§ What the task asks
Your task is to gather the lines below that hold the string "gained".

Records excerpted from a collection:
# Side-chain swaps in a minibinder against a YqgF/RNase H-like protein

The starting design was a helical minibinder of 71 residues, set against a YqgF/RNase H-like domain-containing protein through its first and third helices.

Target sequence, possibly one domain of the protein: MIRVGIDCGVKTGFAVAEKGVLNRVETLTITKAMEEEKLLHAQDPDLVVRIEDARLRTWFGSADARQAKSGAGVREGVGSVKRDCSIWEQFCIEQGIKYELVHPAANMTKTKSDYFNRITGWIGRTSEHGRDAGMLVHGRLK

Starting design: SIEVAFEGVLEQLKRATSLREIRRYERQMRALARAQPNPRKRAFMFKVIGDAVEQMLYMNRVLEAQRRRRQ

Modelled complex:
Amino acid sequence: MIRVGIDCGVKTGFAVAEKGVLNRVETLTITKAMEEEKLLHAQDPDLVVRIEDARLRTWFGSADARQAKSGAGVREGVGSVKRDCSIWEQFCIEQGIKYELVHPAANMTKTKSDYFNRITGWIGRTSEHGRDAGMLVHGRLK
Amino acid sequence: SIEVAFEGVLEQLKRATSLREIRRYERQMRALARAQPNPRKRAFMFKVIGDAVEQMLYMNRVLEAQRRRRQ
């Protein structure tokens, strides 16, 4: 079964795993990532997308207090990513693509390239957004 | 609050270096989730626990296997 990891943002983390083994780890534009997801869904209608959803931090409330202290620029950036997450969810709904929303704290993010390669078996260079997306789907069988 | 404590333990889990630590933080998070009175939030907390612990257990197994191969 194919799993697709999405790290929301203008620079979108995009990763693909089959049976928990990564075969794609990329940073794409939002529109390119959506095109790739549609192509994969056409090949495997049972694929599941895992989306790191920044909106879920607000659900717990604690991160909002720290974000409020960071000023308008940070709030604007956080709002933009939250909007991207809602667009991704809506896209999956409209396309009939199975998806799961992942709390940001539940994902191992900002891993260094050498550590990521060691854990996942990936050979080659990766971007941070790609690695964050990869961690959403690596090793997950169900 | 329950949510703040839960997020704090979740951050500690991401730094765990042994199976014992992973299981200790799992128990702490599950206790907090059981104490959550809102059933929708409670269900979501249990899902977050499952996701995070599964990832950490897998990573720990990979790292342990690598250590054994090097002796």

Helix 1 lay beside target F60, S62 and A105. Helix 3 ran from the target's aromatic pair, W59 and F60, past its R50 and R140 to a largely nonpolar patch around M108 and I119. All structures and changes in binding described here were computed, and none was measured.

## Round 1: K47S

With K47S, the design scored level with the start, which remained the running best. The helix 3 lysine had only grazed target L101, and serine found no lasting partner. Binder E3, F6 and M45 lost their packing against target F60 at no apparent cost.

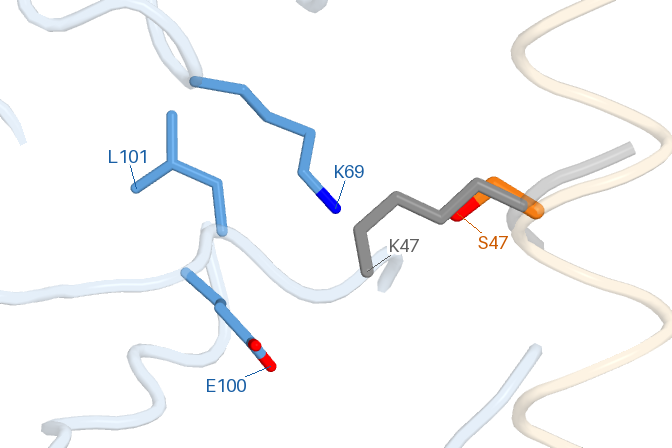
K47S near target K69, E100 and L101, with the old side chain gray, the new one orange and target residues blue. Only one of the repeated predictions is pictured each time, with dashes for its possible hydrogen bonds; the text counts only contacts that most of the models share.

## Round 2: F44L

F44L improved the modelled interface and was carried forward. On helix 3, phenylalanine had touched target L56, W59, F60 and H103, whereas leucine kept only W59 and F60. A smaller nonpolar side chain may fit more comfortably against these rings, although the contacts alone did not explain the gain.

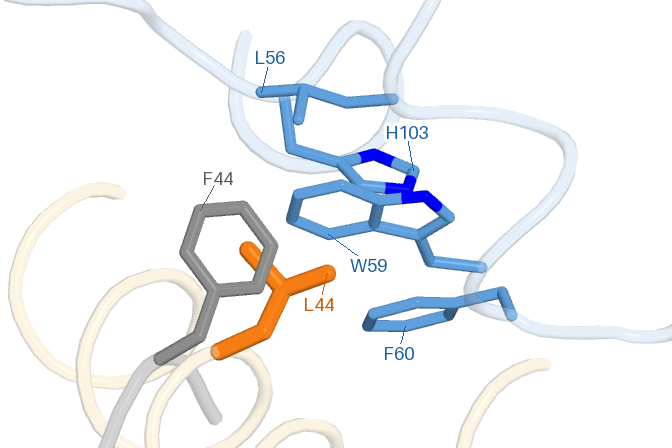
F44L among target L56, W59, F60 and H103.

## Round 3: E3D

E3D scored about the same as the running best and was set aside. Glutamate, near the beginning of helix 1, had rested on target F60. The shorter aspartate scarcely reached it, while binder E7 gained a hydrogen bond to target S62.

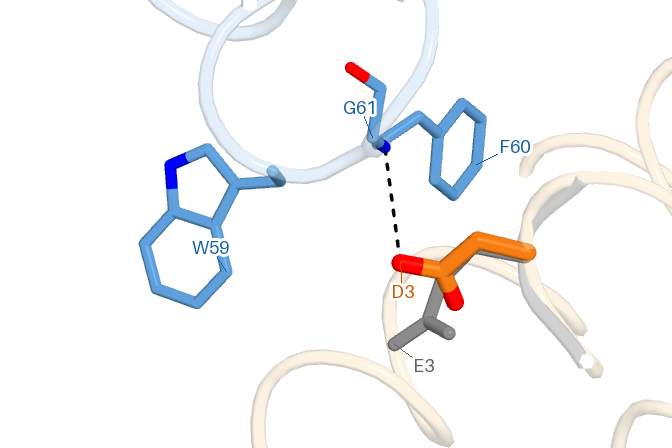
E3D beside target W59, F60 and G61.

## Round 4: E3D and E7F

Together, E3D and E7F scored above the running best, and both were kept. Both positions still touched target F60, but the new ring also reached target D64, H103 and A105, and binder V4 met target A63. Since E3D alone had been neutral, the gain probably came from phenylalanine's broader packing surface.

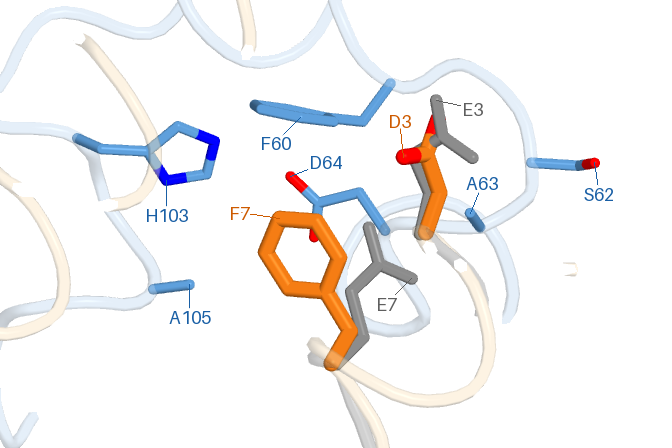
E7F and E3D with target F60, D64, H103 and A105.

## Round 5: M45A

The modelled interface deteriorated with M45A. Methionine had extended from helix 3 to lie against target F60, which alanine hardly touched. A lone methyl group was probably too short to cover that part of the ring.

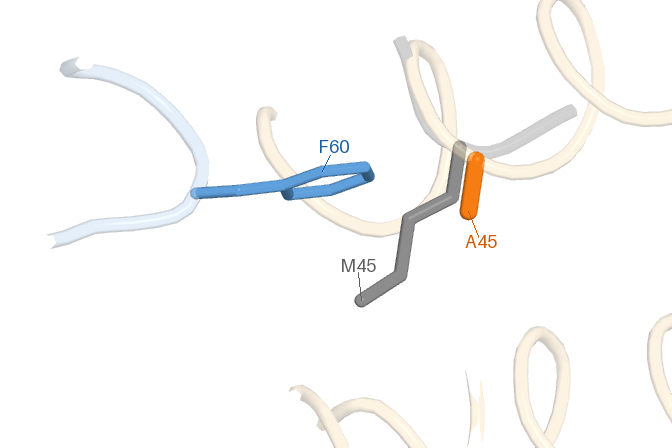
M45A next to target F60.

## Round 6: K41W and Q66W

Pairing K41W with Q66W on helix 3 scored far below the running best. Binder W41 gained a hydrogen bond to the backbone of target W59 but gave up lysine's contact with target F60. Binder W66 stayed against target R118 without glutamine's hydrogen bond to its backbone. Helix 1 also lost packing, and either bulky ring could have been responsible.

§ Response to the exercise
E3D scored about the same as the running best and was set aside. Glutamate, near the beginning of helix 1, had rested on target F60. The shorter aspartate scarcely reached it, while binder E7 gained a hydrogen bond to target S62.
Pairing K41W with Q66W on helix 3 scored far below the running best. Binder W41 gained a hydrogen bond to the backbone of target W59 but gave up lysine's contact with target F60. Binder W66 stayed against target R118 without glutamine's hydrogen bond to its backbone. Helix 1 also lost packing, and either bulky ring could have been responsible.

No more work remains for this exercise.